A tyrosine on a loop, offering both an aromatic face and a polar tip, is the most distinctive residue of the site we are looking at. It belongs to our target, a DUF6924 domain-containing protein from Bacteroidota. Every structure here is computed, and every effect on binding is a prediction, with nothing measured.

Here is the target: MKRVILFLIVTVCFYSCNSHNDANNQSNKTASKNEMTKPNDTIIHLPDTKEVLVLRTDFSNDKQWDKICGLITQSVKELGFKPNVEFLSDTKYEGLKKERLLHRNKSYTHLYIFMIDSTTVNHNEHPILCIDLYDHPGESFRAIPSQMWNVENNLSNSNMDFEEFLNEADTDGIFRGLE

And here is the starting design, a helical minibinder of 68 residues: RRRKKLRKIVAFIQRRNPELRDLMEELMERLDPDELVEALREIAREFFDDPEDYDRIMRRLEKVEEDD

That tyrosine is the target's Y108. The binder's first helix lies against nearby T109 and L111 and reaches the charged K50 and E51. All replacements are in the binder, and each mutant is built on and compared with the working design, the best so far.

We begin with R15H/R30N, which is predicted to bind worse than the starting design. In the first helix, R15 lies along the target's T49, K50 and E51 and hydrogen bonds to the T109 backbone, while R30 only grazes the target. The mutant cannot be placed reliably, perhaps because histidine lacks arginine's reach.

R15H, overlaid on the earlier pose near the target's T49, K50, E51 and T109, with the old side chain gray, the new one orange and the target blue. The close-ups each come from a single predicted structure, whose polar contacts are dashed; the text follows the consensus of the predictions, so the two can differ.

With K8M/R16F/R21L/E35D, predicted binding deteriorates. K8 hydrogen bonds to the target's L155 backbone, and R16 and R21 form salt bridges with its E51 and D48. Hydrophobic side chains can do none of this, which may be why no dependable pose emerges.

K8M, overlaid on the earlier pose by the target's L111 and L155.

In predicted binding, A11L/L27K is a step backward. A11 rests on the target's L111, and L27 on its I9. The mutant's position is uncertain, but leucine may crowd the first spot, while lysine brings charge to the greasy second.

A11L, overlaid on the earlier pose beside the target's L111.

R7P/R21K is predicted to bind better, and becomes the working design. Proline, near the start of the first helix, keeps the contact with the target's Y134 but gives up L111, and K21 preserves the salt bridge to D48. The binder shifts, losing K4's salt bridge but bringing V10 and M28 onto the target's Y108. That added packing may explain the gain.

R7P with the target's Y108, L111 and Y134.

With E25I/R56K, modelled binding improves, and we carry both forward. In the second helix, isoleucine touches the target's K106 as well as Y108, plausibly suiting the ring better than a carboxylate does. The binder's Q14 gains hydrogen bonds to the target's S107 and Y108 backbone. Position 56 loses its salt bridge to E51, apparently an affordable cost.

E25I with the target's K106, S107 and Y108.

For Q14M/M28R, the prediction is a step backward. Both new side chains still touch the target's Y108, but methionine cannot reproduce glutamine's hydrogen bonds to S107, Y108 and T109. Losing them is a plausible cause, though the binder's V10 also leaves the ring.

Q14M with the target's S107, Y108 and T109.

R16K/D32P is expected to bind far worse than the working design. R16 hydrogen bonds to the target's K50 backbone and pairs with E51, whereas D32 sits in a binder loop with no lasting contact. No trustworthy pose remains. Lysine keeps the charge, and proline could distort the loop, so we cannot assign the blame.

-.-.-

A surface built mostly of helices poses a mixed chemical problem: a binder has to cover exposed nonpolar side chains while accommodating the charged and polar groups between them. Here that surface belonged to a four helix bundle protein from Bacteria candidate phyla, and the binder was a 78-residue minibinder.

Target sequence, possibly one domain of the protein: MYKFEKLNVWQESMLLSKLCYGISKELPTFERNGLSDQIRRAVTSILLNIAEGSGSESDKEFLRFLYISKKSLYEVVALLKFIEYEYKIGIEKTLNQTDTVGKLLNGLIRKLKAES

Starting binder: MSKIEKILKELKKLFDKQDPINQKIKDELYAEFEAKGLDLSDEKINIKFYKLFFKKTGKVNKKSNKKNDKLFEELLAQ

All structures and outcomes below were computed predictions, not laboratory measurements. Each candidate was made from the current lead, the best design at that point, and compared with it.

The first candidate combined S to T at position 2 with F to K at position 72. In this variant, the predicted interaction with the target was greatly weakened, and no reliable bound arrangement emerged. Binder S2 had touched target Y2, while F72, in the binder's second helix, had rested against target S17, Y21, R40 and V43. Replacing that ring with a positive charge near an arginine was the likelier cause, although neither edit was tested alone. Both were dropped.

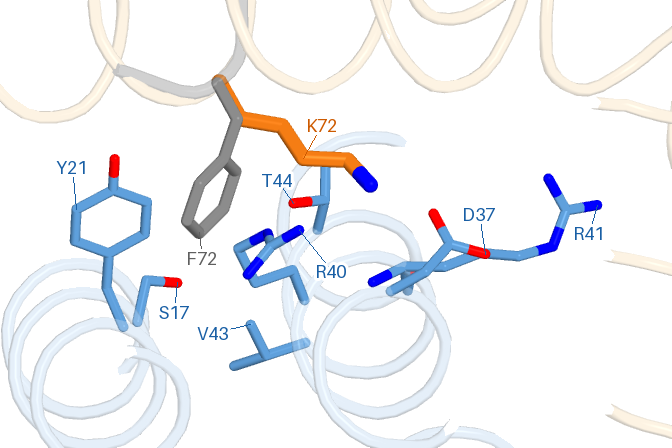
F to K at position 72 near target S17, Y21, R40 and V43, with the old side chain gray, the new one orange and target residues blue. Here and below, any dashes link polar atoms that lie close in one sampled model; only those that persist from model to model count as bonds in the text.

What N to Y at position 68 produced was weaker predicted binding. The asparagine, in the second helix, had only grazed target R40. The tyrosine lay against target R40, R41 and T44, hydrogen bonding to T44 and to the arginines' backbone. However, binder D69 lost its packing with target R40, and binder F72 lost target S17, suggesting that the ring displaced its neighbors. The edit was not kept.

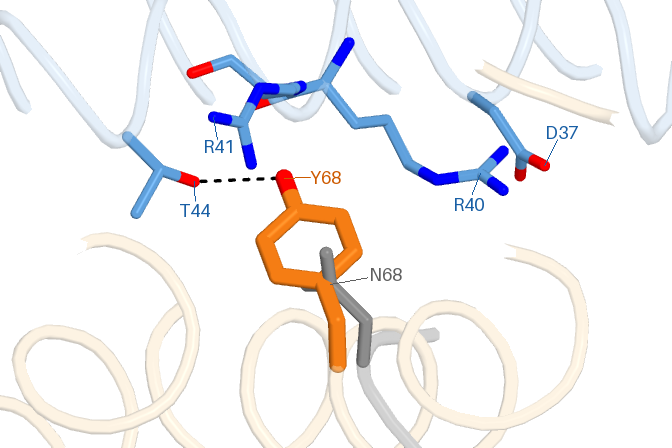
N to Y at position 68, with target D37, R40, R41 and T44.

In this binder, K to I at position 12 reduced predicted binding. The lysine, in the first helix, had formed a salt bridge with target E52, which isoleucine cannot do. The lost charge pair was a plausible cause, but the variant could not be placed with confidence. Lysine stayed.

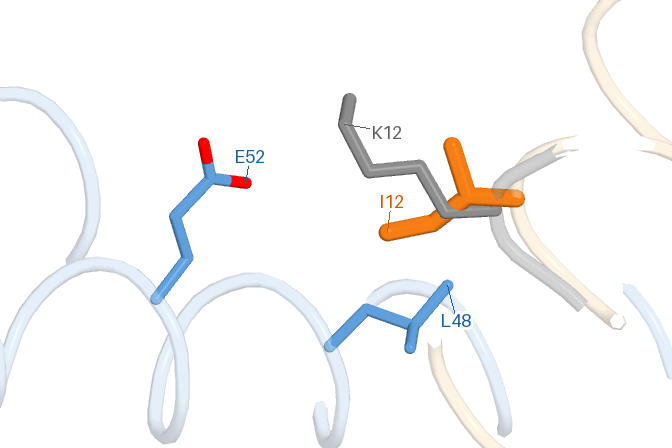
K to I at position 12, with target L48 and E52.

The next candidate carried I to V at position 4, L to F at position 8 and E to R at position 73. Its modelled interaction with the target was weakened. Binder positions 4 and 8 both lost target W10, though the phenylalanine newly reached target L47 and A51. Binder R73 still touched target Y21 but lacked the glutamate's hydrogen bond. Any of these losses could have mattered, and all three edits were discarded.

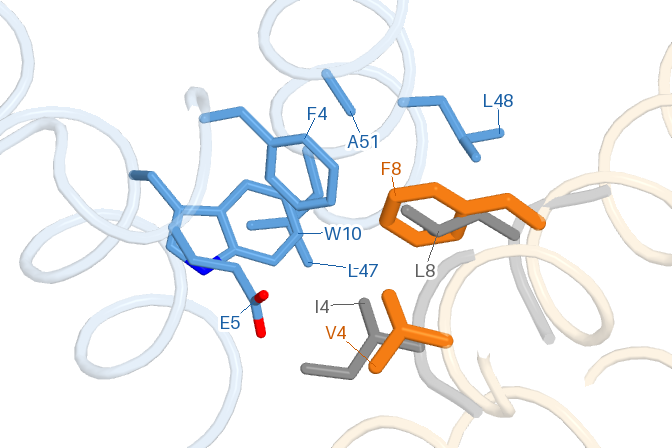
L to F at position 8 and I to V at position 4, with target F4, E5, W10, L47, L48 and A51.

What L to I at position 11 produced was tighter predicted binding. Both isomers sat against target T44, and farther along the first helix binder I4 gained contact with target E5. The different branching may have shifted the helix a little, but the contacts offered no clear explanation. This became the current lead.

-.-.-

→ Work item
Would you print, exactly as written, every line above from the one holding "A tyrosine on" through the one holding "That tyrosine is", with both included and no other lines?

→ Answer space
A tyrosine on a loop, offering both an aromatic face and a polar tip, is the most distinctive residue of the site we are looking at. It belongs to our target, a DUF6924 domain-containing protein from Bacteroidota. Every structure here is computed, and every effect on binding is a prediction, with nothing measured.

Here is the target: MKRVILFLIVTVCFYSCNSHNDANNQSNKTASKNEMTKPNDTIIHLPDTKEVLVLRTDFSNDKQWDKICGLITQSVKELGFKPNVEFLSDTKYEGLKKERLLHRNKSYTHLYIFMIDSTTVNHNEHPILCIDLYDHPGESFRAIPSQMWNVENNLSNSNMDFEEFLNEADTDGIFRGLE

And here is the starting design, a helical minibinder of 68 residues: RRRKKLRKIVAFIQRRNPELRDLMEELMERLDPDELVEALREIAREFFDDPEDYDRIMRRLEKVEEDD

That tyrosine is the target's Y108. The binder's first helix lies against nearby T109 and L111 and reaches the charged K50 and E51. All replacements are in the binder, and each mutant is built on and compared with the working design, the best so far.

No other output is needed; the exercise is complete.